Thread: Sylows Theorems

Hi got this question where I need to use sylows theorems (or one of them) to determine the numbers of sylow 11-subgroups and sylow 109-subgroups for a group G of order 11990 ($\displaystyle =2*5*11*109$).

Where do I start with this. Which of sylows theorems do i use and ultimately is it possible to show that G is not simple.

Originally Posted by moolimanj

Hi got this question where I need to use sylows theorems (or one of them) to determine the numbers of sylow 11-subgroups and sylow 109-subgroups for a group G of order 11990 ($\displaystyle =2*5*11*109$).

Where do I start with this. Which of sylows theorems do i use and ultimately is it possible to show that G is not simple.

Let $\displaystyle n$ be number of Sylow $\displaystyle 11$-subgroups. Then $\displaystyle n\equiv 1(\bmod 11)$ and $\displaystyle n|11990$. The only possibility is $\displaystyle n=1$. Thus there is only one Sylow subgroup $\displaystyle P$. But $\displaystyle aPa^{-1}$ is also a Sylow subgroup since it is unique it means $\displaystyle P = aPa^{-1}$ thus $\displaystyle P$ is normal.

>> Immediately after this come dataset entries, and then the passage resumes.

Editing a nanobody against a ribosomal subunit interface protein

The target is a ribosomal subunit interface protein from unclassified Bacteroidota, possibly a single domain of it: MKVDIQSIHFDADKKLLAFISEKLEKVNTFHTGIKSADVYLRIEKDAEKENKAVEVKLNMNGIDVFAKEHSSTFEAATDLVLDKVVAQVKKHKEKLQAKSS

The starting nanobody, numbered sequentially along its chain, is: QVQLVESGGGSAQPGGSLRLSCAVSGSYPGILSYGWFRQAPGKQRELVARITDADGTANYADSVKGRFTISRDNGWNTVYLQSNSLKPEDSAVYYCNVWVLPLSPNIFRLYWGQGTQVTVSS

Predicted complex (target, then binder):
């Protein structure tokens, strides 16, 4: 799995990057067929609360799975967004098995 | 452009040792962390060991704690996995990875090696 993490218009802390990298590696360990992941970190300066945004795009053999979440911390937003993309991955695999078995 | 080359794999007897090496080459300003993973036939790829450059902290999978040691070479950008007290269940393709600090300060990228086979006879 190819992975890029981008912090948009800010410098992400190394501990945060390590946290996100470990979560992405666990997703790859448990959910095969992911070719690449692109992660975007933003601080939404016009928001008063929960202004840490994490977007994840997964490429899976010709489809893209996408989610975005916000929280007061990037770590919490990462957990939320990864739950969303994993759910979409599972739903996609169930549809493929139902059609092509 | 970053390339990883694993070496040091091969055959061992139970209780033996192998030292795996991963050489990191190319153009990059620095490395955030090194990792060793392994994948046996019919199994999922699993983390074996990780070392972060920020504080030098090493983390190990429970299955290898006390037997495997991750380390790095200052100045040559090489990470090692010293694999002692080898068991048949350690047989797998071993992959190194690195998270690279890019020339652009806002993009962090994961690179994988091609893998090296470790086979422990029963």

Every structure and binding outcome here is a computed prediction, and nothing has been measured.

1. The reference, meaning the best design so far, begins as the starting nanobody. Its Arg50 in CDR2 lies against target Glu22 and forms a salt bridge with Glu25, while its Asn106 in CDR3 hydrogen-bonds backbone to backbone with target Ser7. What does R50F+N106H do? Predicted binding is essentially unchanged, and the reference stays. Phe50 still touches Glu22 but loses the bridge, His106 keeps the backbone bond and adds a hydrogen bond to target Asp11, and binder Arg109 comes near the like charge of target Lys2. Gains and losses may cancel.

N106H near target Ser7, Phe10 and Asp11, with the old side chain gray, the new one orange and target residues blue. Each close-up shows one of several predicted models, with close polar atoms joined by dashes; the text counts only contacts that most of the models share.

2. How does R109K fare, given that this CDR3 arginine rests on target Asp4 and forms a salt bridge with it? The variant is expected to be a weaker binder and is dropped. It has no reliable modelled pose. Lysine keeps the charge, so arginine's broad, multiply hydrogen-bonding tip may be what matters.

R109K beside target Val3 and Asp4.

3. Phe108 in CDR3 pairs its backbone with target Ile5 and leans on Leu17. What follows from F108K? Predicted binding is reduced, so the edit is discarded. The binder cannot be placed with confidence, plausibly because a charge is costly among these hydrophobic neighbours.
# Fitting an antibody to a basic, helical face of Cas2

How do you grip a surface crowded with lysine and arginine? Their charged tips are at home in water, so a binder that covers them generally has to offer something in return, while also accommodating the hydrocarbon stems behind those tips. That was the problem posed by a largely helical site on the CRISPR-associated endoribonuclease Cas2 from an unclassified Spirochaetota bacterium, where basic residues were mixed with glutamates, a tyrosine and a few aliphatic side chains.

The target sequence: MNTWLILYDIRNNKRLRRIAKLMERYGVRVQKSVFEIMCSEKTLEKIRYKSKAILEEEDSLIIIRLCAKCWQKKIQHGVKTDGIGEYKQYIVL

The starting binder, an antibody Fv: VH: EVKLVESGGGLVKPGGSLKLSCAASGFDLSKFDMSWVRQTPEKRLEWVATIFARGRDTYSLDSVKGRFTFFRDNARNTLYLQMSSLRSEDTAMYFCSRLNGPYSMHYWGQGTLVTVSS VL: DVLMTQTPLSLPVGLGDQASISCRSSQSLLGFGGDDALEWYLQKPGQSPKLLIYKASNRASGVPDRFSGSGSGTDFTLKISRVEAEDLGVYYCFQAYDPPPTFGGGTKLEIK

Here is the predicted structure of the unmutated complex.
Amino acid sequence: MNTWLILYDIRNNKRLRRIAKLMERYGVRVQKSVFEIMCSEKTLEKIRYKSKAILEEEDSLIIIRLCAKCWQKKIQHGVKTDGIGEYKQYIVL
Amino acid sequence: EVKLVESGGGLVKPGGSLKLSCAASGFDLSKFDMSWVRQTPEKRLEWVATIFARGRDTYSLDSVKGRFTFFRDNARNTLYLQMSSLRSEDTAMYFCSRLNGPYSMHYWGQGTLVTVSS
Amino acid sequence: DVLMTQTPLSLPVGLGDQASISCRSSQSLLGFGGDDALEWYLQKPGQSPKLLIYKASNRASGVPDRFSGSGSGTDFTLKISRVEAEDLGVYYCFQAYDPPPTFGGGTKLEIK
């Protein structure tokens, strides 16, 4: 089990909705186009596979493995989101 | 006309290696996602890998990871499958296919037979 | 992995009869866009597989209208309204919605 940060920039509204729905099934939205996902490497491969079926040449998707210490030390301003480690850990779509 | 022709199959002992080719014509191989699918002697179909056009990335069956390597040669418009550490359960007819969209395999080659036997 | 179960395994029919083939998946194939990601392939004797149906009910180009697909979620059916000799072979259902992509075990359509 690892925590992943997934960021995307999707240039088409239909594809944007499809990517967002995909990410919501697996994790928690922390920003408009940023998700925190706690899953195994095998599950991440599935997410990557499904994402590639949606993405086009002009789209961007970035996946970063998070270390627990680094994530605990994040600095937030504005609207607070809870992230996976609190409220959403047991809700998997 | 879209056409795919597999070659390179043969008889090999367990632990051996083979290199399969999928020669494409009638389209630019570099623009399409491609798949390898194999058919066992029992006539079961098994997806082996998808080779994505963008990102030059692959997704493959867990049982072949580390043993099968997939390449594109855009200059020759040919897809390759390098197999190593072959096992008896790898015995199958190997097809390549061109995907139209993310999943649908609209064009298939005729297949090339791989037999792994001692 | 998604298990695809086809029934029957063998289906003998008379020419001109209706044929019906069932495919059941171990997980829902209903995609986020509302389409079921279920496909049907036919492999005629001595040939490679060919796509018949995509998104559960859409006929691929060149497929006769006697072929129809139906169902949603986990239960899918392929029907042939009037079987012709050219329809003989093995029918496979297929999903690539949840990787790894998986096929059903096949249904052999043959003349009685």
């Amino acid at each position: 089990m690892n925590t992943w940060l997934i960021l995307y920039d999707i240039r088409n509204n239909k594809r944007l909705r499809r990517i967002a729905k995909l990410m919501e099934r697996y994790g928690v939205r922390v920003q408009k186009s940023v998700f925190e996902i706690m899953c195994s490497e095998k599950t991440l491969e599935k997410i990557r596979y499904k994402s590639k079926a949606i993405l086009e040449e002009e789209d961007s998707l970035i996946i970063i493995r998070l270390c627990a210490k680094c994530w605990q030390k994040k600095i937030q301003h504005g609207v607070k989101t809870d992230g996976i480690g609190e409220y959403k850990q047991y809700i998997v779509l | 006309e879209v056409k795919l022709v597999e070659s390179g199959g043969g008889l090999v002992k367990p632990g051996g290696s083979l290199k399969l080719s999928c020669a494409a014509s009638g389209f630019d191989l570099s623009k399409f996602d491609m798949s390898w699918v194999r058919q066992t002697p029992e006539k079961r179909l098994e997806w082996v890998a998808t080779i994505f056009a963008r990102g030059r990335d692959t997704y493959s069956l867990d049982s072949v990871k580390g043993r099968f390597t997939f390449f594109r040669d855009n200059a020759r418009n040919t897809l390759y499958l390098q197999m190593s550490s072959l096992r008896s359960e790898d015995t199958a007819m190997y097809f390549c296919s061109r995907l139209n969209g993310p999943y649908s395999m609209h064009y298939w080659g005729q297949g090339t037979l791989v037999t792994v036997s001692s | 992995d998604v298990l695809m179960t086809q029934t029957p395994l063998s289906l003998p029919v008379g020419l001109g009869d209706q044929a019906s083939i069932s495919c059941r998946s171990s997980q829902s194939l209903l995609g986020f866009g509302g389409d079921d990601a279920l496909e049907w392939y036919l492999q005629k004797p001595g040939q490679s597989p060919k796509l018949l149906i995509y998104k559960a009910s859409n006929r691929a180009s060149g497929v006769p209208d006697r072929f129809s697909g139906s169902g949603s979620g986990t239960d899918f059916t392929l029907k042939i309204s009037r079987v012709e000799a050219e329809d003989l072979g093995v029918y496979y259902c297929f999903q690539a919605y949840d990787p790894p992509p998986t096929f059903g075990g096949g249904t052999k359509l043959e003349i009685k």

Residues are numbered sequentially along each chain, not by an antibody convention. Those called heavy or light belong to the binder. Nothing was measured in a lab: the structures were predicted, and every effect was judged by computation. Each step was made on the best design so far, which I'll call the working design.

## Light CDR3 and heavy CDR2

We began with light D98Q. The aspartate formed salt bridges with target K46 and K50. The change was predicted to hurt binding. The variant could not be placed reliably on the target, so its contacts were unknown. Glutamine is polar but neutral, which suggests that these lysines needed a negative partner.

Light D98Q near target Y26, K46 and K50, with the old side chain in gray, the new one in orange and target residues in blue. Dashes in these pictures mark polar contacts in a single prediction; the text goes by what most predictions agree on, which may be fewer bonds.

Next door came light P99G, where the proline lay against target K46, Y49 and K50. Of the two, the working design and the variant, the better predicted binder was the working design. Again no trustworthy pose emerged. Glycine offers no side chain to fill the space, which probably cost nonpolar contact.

So, do I just show that the group is normal and use the same process for the 109 group?

But isn't 2 x 5 x 109 = 1090 $\displaystyle \equiv$ 1 (mod 11)

and

2 x 5 x 11 = 110 $\displaystyle \equiv$ 1 (mod 109)

Yeah - thats interesting. Does that imply that there are more than one sylow subgroup for each?

PerfectHacker - can you clarify your working/thinking please?